Slot show yang diisi desainer Indonesia ini akan berlangsung pada 16 Februari mendatang. Kesempatan tersebut dimanfaatkannya untuk memperkenalkan berbagai kain Indonesia dengan tema Jewel of Sriwijaya Kingdom.

 Nila Baharuddin/Cynthia Amanda Male

Foto: Nila Baharuddin (Cynthia Amanda Male/ Dream.co.id)

" Di sini saya menampilkan koleksi Autumn/Winter dan mengangkat keunikan kain etnik Palembang dengan 20 koleksi. Tapi, totalnya hampir 50," tuturnya.

Dalam koleksi tersebut, ia memakai tenun asli yang diproduksi lebih dari 15 pengrajin. Nila memilih sendiri warna koleksi yang dibawa ke London.

" Benangnya dari kapas. Warna yang dipakai adalah warna dari pewarna alam. Jadi, prosesnya lebih lama dari pewarna tekstil dan lebih eco-friendly," ujarnya.
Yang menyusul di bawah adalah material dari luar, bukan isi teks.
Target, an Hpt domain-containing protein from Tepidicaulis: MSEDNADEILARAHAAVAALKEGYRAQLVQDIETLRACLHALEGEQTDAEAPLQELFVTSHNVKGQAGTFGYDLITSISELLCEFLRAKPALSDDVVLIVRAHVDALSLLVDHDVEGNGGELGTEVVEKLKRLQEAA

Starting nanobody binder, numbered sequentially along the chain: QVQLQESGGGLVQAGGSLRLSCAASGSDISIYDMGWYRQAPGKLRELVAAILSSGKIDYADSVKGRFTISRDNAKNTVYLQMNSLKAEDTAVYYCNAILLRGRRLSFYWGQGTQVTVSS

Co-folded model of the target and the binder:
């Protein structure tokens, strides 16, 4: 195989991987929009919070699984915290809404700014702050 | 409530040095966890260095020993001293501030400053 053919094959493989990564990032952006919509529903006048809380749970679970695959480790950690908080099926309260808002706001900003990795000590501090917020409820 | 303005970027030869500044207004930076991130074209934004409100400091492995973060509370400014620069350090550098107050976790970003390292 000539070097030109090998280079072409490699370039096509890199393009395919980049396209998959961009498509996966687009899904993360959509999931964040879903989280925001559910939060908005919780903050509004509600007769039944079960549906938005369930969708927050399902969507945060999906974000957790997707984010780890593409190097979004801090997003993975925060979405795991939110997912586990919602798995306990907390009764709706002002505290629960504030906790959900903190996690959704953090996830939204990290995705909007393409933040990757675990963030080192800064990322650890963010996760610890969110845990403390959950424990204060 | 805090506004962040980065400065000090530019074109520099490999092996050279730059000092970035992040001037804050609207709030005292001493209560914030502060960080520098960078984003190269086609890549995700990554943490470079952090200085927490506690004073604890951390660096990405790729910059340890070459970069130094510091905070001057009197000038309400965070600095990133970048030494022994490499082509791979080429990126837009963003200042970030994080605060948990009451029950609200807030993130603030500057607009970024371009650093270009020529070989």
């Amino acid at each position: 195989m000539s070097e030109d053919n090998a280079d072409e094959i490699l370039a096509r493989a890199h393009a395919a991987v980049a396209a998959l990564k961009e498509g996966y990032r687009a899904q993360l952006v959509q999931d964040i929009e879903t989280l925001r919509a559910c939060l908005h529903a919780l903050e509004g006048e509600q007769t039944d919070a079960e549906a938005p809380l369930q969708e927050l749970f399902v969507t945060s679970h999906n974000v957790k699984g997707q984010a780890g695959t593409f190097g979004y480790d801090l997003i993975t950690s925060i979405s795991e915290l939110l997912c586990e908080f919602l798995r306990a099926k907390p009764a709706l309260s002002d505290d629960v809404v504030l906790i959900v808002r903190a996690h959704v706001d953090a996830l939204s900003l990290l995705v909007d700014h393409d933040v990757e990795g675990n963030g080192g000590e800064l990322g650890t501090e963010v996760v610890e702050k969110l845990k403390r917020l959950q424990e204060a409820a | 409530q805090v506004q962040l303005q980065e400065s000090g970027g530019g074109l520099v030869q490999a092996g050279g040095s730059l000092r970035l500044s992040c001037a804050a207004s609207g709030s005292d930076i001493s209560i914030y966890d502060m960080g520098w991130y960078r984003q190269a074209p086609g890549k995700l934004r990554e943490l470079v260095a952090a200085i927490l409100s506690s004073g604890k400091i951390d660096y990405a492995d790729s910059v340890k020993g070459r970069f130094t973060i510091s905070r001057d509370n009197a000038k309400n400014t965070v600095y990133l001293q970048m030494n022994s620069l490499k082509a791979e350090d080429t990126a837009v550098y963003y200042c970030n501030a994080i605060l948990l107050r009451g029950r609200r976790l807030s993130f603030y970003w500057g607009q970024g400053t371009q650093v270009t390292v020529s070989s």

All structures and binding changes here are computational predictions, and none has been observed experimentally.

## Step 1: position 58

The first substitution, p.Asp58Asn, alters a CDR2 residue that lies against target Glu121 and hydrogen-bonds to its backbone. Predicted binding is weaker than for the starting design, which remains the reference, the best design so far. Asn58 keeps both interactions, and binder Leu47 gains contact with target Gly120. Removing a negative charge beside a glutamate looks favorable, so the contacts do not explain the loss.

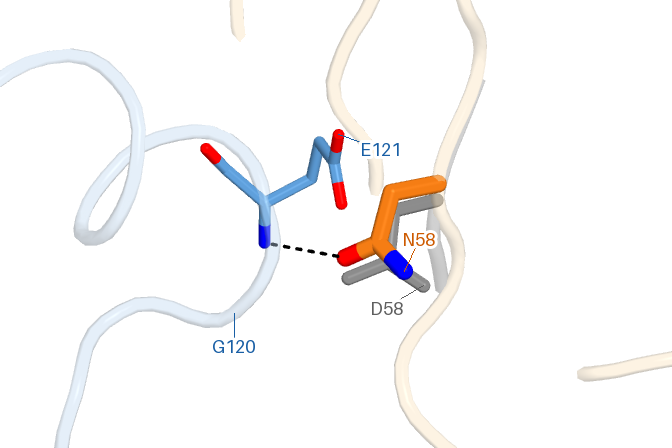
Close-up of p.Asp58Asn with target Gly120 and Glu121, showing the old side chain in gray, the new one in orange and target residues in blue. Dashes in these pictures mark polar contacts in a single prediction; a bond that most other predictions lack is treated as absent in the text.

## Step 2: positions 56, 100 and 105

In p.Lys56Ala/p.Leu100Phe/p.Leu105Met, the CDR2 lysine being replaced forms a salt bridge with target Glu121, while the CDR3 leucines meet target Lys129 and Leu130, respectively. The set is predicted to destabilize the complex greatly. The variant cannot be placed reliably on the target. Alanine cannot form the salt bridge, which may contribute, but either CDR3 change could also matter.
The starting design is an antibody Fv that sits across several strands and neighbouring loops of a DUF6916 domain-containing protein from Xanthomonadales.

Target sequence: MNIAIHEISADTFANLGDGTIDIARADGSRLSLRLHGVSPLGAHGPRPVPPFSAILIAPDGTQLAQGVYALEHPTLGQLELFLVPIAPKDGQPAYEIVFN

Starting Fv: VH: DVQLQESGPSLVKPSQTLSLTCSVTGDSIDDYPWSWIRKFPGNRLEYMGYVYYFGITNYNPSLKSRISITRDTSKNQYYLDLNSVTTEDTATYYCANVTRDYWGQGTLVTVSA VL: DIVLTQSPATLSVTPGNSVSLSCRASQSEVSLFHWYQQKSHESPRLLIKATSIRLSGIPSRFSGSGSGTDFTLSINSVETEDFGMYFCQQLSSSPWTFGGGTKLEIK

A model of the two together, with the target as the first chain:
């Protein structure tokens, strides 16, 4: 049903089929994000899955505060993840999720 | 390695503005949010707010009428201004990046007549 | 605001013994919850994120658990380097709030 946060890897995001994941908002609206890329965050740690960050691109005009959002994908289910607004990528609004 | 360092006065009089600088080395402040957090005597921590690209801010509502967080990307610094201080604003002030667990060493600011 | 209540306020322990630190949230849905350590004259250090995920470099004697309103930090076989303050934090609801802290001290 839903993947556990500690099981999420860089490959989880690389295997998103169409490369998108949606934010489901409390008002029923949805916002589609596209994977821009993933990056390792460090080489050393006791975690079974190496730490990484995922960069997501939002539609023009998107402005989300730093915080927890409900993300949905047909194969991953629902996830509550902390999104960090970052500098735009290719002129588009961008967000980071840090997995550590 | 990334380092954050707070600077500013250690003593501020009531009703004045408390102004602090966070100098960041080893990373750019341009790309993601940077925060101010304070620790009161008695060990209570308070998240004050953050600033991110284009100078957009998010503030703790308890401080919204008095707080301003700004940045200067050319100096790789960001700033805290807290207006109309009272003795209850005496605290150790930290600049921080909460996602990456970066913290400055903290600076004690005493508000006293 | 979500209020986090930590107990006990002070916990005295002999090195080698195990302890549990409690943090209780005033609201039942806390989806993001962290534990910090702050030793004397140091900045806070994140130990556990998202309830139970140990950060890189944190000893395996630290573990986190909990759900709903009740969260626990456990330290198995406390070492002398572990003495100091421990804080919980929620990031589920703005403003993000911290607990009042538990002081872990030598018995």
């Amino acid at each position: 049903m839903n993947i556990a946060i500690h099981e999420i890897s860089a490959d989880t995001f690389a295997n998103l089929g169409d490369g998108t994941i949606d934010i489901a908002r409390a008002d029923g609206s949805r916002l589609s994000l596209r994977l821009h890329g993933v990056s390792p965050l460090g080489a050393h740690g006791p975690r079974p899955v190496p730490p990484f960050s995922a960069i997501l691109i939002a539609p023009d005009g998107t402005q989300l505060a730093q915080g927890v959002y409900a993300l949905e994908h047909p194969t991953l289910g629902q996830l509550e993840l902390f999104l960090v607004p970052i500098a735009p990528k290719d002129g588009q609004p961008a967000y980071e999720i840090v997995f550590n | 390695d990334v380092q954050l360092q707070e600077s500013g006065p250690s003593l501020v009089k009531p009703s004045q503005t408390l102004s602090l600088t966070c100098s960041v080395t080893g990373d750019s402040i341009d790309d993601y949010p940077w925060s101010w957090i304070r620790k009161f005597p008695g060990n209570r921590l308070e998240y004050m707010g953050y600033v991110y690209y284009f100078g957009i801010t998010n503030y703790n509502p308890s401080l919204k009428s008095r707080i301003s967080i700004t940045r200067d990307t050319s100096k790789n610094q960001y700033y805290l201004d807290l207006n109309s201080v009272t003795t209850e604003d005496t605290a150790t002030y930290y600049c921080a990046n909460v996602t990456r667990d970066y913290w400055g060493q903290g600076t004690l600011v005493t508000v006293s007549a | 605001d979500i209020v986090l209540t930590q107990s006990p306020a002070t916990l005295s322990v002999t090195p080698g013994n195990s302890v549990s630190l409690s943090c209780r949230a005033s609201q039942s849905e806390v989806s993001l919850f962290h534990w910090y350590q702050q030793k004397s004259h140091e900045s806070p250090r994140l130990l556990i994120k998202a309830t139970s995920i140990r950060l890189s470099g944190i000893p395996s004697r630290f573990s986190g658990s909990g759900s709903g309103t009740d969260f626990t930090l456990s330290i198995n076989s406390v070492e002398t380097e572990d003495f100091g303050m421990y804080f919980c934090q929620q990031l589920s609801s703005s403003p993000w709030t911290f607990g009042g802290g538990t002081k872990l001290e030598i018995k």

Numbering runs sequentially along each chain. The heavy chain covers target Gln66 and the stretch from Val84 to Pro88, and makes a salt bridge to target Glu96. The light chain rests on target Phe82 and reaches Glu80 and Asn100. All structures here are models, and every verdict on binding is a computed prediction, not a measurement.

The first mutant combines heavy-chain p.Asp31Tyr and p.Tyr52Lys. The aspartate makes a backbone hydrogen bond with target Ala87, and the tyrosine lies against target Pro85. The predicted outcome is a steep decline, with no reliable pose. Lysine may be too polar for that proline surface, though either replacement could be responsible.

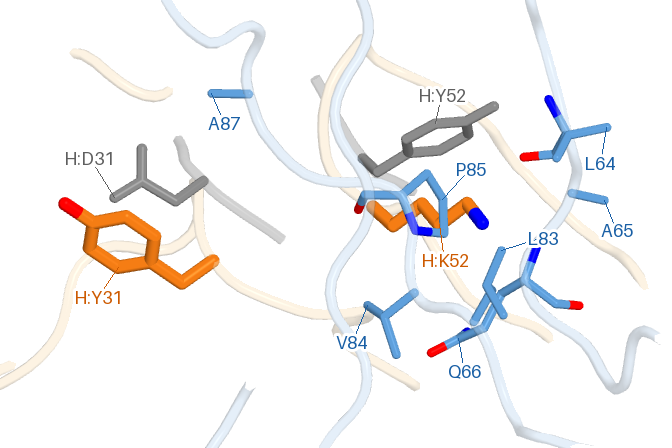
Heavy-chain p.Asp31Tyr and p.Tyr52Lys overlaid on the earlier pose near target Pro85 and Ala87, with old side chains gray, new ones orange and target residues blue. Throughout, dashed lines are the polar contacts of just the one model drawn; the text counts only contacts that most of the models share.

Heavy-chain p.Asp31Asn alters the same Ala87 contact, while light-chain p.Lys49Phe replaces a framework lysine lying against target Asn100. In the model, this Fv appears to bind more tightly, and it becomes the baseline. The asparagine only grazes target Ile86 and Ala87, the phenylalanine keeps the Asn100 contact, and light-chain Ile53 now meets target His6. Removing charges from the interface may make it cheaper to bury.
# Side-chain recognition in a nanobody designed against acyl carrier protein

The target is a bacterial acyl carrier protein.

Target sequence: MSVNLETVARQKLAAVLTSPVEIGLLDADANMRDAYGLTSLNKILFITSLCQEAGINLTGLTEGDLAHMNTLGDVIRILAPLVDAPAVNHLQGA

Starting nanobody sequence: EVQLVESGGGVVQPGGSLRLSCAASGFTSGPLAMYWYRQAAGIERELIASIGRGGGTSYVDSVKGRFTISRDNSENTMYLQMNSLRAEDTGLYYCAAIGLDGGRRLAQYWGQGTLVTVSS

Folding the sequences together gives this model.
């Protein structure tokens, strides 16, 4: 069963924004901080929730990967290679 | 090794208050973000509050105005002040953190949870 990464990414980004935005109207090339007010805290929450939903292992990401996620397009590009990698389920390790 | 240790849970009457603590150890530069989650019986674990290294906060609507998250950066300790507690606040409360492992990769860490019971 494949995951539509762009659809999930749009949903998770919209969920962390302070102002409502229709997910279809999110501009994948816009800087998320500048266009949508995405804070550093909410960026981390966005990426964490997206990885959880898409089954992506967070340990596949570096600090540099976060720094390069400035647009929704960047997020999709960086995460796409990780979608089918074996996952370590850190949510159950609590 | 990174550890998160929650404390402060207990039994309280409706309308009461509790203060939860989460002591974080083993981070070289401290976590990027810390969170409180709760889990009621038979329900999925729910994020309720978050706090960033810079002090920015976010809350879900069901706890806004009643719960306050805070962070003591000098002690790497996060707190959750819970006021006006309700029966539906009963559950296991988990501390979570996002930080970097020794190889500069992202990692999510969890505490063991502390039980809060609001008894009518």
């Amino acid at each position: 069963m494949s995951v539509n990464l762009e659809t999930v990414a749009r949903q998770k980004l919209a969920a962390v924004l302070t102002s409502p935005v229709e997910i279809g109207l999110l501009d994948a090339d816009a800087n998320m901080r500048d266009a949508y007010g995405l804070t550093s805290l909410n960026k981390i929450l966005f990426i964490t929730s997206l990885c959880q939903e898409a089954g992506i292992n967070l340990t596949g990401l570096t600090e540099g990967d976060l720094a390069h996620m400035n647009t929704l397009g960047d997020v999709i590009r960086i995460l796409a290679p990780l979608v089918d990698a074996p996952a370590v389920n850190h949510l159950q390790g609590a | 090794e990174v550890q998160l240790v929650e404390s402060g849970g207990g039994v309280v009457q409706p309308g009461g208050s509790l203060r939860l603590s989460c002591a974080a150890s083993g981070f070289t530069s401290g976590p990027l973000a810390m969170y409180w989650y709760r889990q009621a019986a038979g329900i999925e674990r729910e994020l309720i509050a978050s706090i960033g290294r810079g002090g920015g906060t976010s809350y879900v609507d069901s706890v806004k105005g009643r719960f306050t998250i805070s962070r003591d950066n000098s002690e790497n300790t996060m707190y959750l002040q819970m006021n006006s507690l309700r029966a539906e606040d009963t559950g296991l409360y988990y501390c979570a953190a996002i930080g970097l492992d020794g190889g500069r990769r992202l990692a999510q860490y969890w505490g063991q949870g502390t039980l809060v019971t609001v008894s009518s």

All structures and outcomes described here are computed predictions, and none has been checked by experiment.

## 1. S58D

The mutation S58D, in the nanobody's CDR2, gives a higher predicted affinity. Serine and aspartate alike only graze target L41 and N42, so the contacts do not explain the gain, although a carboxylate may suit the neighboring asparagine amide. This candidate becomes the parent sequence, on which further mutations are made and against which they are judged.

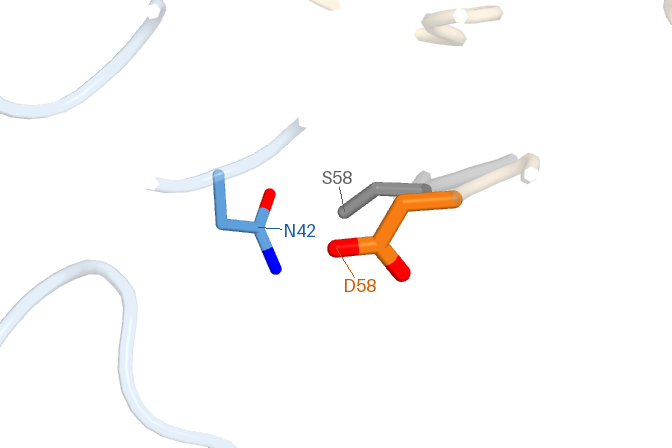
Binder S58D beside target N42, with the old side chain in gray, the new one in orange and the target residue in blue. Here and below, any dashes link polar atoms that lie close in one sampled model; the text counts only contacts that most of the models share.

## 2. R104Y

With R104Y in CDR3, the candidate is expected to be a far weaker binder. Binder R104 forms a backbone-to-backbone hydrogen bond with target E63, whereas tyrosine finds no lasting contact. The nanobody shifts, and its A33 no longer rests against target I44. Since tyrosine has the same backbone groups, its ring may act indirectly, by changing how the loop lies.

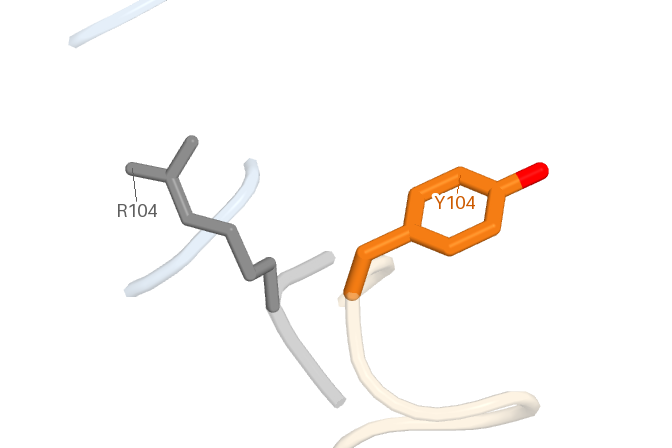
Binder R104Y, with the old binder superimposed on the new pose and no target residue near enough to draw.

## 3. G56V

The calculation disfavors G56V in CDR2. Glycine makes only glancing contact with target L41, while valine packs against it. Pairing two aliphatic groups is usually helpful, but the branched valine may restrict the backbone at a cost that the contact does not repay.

Keseluruhan koleksinya 80 persen menggunakan kain tradisional. Hanya beberapa di antaranya dicampur dengan bahan biasa karena lebarnya tidak cukup.

Bahkan karena mayoritas menggunakan bahan tradisional, satu koleksi memiliki bobot sampai 2,5 kilogram dengan lebar enam meter. " Makanya, saya cari kain yang ringan supaya tidak terlalu berat ketika ditumpuk," tegas Nila.

 Instagram.com/nila_baharuddin

Foto: Instagram.com/nila_baharuddin

Di kesempatan ini juga, Nila juga ingin mengenalkan kain tenun dan sejarah Indonesia pada masyarakat di negara lain, terutama koleksi songket Sriwijaya.

" Selama ini yang terkenal hanya Batik. Belum banyak yang tahu Songket. Desainer lokal juga biasanya buat campuran Songket dengan bahan lain. Kali ini, saya akan tonjolkan Songketnya," imbuhnya.

Selain menggunakan bahan Songket secara keseluruhan, Nila pun menyertakan nama pengrajin di setiap nama baju yang dibuat dengan sentuhan ala Inggris ini.

" Setiap bajunya punya nama yang memiliki arti sejarah kain itu sendiri dan nama pengrajinnya. Jadi orang tahu siapa yang buat, sekaligus menghargai pengrajinnya," katanya.